Labour market charts

A snapshot of the UK labour market using several key measures.

Britain is in the middle of a pay squeeze that is far deeper than anyone expected. What’s most concerning is that while inflation continues to rise, wage growth is actually weakening and making the household income squeeze even tighter.

The terrible news on pay comes despite another strong jobs performance, with unemployment remaining at its lowest level in over 40 years.

The sharp contrast between our terrible record on pay and strong jobs performance shows that the currency-driven inflation we are experiencing is not feeding through into wage pressures and is simply making us all poorer instead.

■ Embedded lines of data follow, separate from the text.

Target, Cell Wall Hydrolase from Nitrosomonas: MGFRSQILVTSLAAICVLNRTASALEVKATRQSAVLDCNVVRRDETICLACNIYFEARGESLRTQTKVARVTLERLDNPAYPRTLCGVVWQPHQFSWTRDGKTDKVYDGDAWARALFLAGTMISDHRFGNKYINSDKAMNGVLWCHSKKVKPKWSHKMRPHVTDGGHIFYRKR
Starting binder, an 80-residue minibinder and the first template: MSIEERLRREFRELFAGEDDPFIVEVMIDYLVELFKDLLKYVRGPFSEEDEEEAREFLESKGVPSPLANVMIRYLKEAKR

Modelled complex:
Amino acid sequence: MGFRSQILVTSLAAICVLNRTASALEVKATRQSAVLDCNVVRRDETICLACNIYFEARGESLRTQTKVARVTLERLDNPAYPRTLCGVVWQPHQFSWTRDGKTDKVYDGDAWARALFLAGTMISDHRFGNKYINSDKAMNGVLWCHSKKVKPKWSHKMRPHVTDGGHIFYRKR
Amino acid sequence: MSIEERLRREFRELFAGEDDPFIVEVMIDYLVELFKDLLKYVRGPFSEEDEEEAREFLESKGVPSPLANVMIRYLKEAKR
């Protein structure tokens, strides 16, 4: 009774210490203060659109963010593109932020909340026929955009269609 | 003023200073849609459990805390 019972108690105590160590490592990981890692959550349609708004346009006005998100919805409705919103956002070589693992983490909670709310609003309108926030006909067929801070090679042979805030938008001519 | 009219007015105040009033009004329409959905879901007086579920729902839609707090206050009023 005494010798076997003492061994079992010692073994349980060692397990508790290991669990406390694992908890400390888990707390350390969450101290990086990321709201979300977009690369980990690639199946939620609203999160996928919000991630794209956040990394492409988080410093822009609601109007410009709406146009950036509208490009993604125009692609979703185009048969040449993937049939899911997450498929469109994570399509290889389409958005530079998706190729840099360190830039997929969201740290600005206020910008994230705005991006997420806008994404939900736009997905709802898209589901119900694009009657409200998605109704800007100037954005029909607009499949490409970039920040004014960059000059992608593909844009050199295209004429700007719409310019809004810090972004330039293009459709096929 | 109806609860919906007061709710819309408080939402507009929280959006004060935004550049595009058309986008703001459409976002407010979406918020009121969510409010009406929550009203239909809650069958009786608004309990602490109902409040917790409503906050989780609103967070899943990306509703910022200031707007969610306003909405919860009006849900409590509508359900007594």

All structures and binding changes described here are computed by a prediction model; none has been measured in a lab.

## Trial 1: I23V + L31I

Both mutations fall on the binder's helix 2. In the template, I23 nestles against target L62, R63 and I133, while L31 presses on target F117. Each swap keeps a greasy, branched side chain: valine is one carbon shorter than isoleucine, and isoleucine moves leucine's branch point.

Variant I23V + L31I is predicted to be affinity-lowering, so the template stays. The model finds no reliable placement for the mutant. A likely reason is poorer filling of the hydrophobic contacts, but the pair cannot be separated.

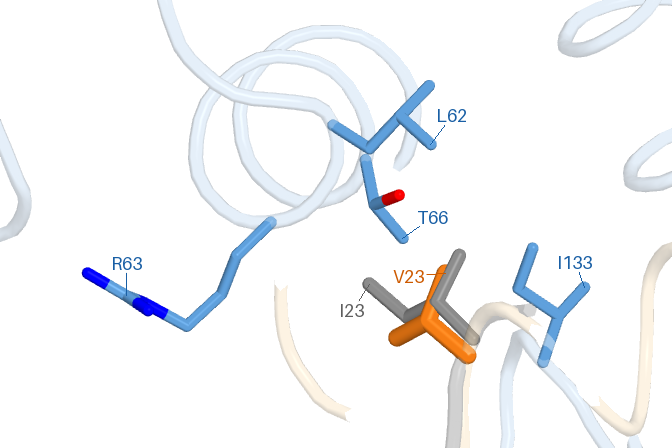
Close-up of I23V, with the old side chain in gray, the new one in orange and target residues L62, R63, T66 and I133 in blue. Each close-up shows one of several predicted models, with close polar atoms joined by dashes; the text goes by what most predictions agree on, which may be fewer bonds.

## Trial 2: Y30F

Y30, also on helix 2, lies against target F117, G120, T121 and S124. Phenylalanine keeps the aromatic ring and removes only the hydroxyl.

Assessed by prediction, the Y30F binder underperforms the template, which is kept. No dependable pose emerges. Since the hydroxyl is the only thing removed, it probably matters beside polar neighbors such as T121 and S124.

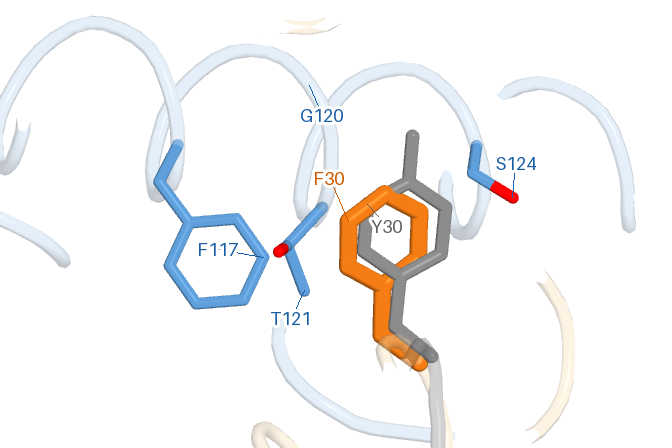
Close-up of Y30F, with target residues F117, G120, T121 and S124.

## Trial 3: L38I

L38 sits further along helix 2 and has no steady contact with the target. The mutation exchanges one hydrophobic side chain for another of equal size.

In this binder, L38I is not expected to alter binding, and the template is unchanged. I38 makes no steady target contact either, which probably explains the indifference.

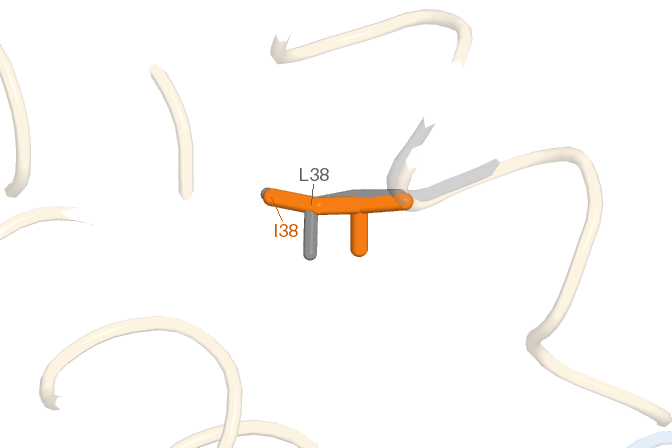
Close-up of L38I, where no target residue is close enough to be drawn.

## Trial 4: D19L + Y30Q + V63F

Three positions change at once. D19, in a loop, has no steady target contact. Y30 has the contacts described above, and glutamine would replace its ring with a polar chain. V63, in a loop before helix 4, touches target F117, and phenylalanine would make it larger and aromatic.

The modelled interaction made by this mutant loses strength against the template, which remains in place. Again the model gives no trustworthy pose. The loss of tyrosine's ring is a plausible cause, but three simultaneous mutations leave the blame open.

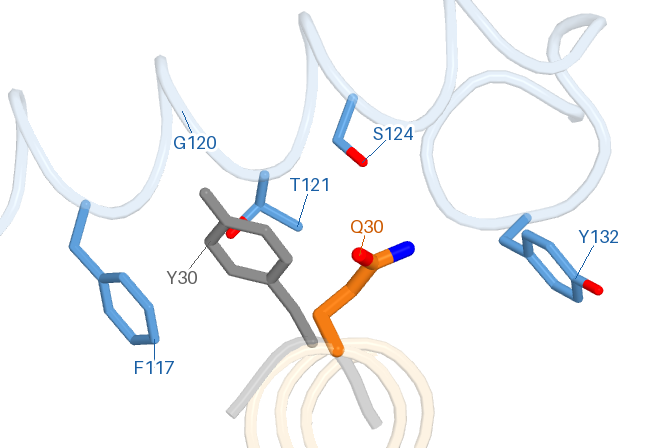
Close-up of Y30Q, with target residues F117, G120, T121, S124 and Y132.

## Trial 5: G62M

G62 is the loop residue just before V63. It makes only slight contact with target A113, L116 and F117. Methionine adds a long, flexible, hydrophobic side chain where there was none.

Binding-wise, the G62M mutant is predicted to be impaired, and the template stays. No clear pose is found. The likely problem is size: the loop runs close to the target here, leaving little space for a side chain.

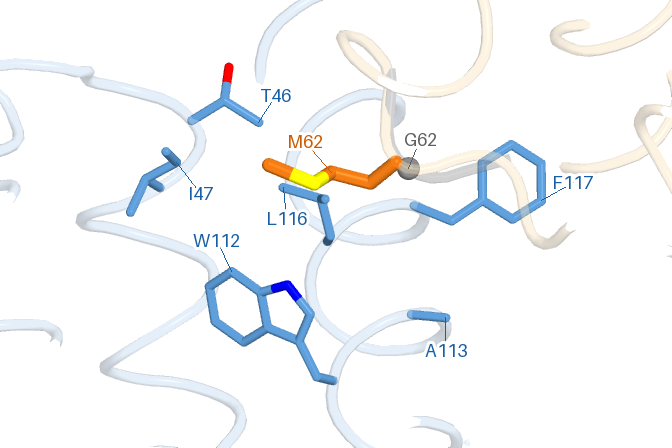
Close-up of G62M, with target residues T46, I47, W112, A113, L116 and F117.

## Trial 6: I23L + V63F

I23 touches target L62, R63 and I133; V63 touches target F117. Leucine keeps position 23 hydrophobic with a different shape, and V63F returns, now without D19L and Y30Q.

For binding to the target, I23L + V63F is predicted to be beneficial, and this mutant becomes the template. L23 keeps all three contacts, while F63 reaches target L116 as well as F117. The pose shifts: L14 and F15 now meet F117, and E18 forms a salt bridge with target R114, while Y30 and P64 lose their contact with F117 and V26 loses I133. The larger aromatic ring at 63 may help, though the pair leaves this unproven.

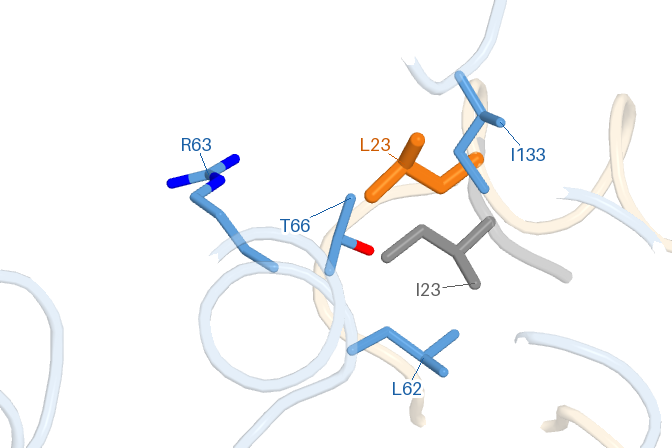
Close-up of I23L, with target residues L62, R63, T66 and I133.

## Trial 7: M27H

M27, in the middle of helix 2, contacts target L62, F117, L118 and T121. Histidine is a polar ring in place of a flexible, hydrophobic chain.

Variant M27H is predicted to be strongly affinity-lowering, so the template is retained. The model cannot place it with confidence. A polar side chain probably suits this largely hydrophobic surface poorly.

The pay recovery stalled in 2017, and real wages are currently falling. We have already experienced a lost decade in terms of wage growth, and average wages are still £15 short of their 2008 peak. The Resolution Foundation’s most recent projection is that real wages won’t recover their 2008 level until 2025.

Wages have now been falling in real terms since February 2017, with public sector wages falling by 0.6 per cent over the year to October 2017, and private sector wages falling by 0.3 per cent over the same period.

Northern Ireland is the only nation or region of the UK with a lower employment rate than on the eve of the downturn.

The 16-64 employment rate stands at 75.1%, near its mid-2017 record high. Recent increases in employment have been driven by growth in the number of employees, but it is still the case that over 40 per cent of all employment growth since 2008 has come from self-employment.